- **Work order**
Search the listing for the word "What" and say how many lines have it, nothing besides.

- **Source material**
========================================================================
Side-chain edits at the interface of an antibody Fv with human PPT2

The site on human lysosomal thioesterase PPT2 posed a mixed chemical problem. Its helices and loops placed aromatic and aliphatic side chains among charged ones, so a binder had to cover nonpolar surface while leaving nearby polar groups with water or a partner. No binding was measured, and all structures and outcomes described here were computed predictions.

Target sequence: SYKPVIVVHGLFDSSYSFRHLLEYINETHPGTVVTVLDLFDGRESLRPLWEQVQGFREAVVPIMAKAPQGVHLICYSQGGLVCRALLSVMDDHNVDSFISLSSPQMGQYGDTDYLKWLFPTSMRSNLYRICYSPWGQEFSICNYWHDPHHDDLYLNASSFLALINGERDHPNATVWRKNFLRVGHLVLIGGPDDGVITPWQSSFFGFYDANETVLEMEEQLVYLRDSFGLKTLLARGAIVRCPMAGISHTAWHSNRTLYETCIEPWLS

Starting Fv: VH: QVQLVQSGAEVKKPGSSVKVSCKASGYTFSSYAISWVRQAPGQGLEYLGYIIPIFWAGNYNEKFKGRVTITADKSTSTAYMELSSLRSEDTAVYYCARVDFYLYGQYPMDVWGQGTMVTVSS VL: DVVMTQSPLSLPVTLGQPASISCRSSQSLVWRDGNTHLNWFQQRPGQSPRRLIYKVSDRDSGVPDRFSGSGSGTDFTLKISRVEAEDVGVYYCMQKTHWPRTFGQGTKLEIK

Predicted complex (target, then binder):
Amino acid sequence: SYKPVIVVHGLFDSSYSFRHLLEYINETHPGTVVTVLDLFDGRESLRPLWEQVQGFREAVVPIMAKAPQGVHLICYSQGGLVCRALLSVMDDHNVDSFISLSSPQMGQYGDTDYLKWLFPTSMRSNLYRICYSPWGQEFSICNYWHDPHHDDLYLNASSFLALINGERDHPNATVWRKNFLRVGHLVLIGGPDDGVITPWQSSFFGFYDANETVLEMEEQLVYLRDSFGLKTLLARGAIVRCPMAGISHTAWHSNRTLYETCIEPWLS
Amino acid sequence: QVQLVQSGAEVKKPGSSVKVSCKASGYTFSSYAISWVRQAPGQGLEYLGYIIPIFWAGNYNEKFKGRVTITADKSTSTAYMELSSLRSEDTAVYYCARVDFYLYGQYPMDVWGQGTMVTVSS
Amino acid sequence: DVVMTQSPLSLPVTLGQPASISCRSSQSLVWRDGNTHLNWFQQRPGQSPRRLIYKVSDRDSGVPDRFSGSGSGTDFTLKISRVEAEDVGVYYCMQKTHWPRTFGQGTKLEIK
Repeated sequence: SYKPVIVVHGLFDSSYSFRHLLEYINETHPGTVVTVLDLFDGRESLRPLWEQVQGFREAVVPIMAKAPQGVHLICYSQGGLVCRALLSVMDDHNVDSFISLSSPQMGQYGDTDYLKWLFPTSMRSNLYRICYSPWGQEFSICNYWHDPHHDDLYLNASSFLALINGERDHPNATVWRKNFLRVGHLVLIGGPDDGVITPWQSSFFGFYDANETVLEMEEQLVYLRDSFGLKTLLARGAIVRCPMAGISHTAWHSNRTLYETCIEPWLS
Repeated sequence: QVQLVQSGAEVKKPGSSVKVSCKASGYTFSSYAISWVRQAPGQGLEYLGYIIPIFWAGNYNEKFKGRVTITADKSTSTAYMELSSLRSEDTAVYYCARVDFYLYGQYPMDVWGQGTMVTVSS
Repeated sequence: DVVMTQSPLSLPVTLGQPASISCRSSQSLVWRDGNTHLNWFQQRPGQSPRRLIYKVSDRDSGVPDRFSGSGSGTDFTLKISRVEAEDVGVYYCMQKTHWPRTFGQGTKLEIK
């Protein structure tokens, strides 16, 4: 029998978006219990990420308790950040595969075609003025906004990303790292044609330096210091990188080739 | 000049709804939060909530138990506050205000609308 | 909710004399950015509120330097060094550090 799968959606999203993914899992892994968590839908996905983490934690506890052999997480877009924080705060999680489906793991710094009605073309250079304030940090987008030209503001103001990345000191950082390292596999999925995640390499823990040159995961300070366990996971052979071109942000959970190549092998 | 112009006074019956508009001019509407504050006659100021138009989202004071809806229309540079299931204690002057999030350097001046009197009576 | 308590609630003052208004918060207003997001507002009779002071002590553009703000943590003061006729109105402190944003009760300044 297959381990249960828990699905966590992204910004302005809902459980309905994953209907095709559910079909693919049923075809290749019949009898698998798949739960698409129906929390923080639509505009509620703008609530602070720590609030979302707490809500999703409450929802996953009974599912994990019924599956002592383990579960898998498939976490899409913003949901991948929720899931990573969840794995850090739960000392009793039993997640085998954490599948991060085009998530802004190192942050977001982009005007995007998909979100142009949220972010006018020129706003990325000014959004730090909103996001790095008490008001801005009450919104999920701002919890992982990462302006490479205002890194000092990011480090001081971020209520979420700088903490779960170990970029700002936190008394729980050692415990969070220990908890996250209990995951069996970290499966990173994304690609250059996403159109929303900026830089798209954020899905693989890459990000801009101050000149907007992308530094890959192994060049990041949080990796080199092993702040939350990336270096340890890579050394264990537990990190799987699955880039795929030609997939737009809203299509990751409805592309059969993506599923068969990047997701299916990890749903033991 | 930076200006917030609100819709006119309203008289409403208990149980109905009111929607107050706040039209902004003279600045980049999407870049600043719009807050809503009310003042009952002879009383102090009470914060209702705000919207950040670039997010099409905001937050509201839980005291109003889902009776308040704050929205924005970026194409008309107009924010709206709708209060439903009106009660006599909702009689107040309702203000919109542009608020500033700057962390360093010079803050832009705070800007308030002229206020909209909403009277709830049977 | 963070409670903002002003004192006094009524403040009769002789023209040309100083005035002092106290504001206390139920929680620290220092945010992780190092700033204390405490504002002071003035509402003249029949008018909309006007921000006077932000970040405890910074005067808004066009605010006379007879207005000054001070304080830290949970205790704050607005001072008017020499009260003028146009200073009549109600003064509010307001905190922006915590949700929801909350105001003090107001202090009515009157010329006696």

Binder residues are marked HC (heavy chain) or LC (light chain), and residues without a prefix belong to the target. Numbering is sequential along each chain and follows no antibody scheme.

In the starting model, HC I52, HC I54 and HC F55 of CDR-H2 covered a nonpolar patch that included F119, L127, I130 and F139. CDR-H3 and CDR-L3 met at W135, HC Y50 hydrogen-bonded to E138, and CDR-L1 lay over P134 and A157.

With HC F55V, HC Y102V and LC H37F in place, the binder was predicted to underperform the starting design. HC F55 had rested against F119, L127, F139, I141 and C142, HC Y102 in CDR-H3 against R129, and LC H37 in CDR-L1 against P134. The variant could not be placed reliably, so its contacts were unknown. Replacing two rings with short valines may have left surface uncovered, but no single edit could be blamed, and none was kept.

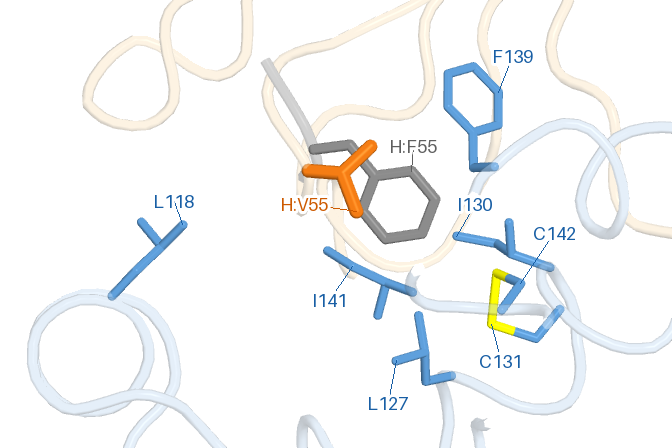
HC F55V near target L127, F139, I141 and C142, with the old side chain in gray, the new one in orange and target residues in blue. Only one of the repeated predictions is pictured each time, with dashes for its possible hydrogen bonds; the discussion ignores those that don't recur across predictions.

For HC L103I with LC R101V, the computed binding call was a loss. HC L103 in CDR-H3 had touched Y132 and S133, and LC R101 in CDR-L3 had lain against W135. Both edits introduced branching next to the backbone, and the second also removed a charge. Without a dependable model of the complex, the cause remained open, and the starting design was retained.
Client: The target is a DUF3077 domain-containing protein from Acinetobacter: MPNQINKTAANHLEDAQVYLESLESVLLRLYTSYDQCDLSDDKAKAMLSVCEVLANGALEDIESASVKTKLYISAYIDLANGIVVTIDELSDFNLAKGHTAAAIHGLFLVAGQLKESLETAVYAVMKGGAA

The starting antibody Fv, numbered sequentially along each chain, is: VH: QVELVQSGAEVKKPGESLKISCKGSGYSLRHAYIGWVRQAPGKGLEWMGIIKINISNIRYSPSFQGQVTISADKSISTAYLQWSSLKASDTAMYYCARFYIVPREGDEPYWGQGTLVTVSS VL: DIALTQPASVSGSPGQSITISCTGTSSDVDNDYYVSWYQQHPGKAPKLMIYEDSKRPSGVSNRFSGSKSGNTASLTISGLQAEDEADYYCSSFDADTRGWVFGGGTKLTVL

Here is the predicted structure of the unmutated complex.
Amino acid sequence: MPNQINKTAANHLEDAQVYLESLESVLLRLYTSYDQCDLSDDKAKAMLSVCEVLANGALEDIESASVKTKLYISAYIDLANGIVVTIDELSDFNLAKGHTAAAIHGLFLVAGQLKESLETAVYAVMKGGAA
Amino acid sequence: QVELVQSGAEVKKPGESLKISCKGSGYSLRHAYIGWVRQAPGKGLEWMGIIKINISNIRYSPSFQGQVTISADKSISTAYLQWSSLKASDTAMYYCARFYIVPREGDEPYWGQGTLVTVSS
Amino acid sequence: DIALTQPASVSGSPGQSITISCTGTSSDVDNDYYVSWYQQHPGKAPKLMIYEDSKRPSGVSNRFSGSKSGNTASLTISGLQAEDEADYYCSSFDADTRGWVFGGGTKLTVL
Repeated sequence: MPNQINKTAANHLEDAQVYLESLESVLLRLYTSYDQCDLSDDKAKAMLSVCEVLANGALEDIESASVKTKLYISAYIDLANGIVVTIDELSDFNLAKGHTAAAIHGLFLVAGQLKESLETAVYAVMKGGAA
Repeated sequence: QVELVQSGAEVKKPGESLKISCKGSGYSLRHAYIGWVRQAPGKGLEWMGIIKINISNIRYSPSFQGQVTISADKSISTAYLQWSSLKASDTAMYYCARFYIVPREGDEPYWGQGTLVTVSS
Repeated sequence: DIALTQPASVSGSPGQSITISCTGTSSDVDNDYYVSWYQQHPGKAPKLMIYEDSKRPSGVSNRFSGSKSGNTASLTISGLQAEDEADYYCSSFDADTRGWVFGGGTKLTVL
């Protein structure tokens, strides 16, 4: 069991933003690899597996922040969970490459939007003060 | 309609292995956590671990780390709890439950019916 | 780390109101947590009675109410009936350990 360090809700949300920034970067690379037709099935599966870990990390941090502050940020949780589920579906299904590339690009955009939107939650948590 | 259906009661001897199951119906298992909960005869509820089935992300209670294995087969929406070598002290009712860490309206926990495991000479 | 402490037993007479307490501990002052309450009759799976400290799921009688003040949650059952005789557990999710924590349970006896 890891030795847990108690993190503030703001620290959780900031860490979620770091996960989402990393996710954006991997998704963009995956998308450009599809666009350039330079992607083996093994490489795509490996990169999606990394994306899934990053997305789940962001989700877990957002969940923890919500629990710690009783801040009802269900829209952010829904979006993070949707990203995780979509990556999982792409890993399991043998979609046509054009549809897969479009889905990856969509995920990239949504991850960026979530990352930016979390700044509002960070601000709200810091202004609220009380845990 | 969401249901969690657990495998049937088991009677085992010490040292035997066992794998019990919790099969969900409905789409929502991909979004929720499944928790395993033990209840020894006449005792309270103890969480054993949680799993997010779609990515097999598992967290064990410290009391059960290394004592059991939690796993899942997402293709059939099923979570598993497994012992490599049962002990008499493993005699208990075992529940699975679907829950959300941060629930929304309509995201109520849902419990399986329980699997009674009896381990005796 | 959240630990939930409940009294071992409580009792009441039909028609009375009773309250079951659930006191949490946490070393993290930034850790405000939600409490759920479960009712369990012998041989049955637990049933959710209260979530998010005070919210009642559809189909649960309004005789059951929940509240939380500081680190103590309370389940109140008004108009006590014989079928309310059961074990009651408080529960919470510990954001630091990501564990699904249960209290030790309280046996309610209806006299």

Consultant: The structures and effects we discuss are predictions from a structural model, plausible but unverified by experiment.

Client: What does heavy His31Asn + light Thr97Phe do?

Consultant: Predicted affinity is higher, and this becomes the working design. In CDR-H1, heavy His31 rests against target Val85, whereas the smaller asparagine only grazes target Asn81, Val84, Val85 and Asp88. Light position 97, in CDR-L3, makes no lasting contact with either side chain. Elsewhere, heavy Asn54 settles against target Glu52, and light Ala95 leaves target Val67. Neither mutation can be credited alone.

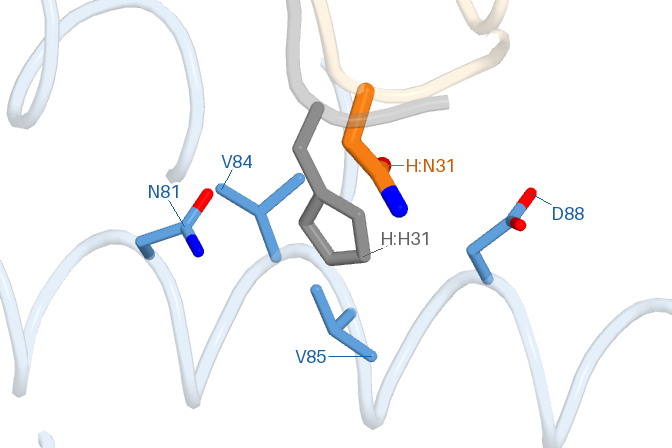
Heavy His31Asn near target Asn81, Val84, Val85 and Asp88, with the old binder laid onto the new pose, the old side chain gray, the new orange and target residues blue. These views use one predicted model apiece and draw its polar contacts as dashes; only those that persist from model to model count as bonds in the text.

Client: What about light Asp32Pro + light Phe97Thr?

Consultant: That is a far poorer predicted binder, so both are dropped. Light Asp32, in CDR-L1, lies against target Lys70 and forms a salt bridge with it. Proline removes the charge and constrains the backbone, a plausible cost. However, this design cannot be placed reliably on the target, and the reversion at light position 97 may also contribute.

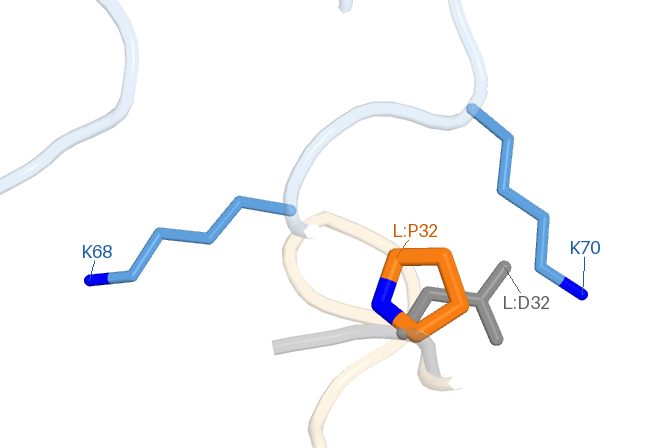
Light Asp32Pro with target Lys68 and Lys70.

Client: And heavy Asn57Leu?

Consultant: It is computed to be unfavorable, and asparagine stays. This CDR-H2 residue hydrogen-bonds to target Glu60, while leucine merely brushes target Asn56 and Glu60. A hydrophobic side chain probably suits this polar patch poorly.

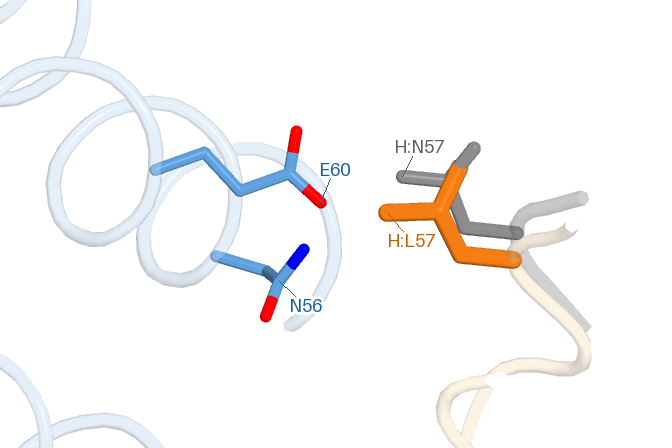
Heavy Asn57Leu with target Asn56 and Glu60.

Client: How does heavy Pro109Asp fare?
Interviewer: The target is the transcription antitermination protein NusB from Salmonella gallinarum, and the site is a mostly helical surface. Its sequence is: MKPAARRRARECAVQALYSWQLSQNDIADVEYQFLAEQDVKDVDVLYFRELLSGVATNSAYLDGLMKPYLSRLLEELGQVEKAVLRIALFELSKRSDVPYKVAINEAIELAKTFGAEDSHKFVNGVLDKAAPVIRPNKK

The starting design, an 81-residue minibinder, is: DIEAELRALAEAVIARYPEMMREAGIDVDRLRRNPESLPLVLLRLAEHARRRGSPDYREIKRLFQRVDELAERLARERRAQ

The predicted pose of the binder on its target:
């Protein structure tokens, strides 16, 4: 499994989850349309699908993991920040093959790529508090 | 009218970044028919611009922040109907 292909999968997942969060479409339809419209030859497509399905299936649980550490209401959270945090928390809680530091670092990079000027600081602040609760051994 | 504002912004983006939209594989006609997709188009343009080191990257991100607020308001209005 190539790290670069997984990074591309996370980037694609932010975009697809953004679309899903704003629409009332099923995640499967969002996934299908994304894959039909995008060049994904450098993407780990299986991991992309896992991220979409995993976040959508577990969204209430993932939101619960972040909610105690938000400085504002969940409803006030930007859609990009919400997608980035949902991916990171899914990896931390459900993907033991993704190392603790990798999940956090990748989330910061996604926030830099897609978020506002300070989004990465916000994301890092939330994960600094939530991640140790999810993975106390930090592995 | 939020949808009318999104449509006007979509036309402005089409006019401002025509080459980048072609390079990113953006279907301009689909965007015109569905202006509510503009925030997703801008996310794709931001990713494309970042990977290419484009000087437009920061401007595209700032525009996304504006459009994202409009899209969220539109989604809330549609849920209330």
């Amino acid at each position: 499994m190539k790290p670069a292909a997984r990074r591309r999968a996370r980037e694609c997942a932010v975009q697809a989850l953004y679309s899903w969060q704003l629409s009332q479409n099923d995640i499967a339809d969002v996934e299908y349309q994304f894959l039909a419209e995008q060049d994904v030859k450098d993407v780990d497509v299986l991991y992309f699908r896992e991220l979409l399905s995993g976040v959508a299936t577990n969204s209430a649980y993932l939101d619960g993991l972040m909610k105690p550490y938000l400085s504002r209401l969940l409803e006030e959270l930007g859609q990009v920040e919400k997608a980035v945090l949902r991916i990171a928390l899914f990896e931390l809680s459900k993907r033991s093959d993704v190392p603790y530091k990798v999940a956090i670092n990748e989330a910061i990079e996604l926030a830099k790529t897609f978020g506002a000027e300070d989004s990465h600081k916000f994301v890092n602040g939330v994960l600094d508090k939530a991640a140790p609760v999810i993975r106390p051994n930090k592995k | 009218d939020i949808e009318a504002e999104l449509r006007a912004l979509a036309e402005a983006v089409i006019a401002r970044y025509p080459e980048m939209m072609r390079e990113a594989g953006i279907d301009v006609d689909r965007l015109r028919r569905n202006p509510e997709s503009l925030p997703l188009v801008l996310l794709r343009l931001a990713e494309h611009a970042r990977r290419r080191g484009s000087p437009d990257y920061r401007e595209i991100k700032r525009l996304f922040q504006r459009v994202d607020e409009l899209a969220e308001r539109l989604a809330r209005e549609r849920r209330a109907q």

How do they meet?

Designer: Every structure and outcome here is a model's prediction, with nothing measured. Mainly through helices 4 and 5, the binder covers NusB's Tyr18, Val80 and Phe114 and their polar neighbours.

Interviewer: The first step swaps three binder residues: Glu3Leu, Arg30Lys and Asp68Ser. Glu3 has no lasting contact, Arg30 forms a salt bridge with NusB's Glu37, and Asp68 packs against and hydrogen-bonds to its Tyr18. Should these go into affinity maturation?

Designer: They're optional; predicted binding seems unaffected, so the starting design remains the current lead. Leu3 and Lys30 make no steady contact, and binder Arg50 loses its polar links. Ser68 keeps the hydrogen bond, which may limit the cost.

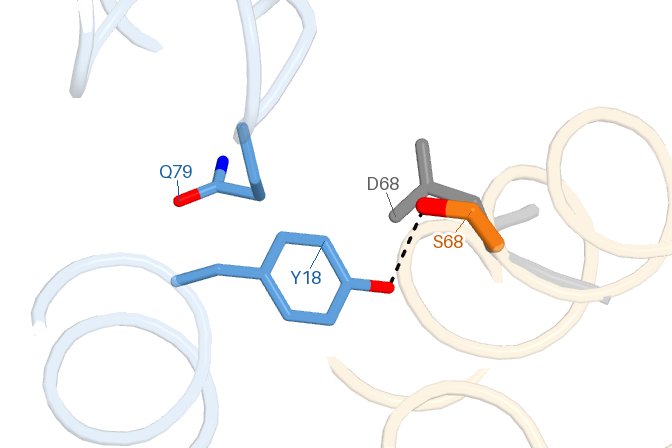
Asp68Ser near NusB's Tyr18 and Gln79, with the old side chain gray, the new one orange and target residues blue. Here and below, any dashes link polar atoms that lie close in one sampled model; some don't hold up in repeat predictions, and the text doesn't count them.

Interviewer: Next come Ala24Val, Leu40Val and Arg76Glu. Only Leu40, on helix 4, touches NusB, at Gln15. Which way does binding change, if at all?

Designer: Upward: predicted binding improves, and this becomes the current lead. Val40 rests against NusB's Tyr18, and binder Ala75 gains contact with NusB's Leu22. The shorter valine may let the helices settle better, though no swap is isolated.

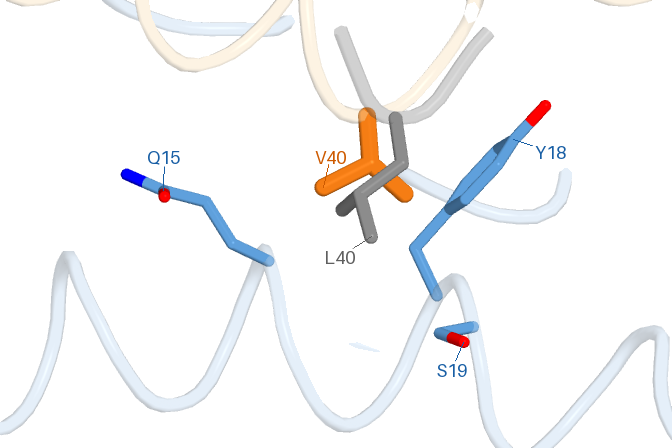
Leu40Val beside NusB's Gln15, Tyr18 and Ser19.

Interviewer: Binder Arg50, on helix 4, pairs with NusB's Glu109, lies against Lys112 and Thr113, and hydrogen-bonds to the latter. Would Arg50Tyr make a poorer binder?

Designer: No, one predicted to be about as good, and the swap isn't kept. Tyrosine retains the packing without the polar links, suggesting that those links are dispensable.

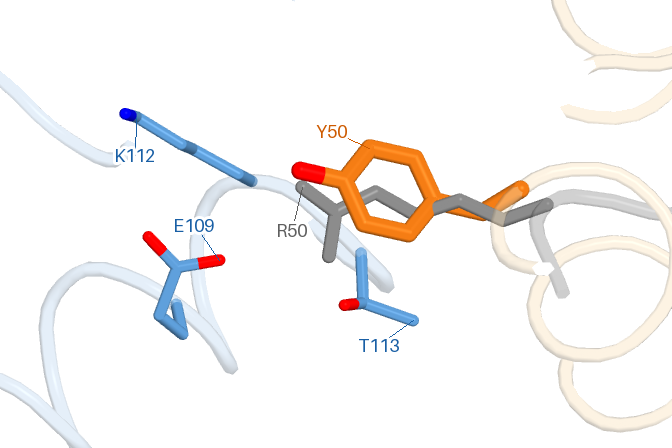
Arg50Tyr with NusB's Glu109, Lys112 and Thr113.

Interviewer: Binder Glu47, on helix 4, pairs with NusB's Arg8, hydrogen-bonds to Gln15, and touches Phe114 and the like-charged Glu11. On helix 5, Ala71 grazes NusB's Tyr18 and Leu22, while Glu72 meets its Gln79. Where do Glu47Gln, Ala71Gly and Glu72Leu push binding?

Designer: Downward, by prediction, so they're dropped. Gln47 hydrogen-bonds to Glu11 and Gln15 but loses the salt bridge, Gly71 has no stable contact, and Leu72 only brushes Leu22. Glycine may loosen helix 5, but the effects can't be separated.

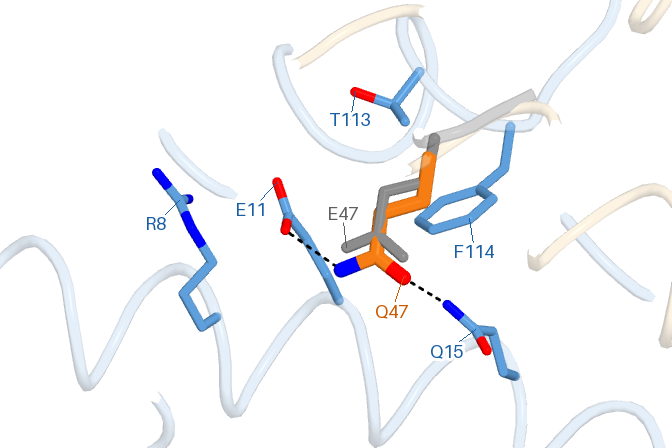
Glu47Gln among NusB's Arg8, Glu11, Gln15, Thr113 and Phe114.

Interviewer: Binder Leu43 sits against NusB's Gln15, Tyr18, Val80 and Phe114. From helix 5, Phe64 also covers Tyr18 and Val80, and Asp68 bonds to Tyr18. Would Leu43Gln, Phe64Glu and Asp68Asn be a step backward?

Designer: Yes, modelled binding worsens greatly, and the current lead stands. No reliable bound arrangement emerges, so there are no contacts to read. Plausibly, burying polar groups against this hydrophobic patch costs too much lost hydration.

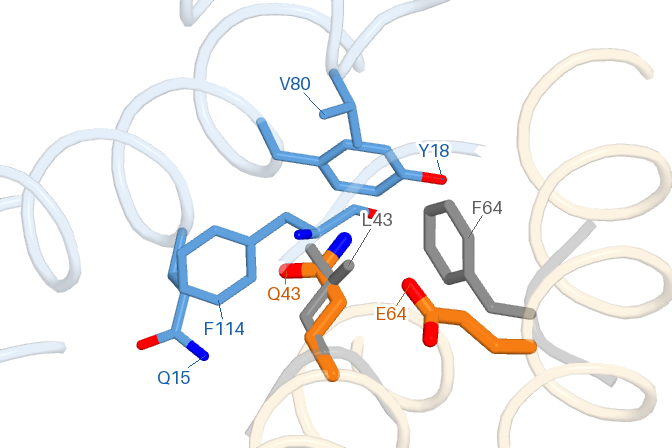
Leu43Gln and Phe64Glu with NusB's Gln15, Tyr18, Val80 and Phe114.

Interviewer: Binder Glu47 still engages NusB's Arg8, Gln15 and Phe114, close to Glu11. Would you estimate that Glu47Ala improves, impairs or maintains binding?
========================================================================
- **Task response**
2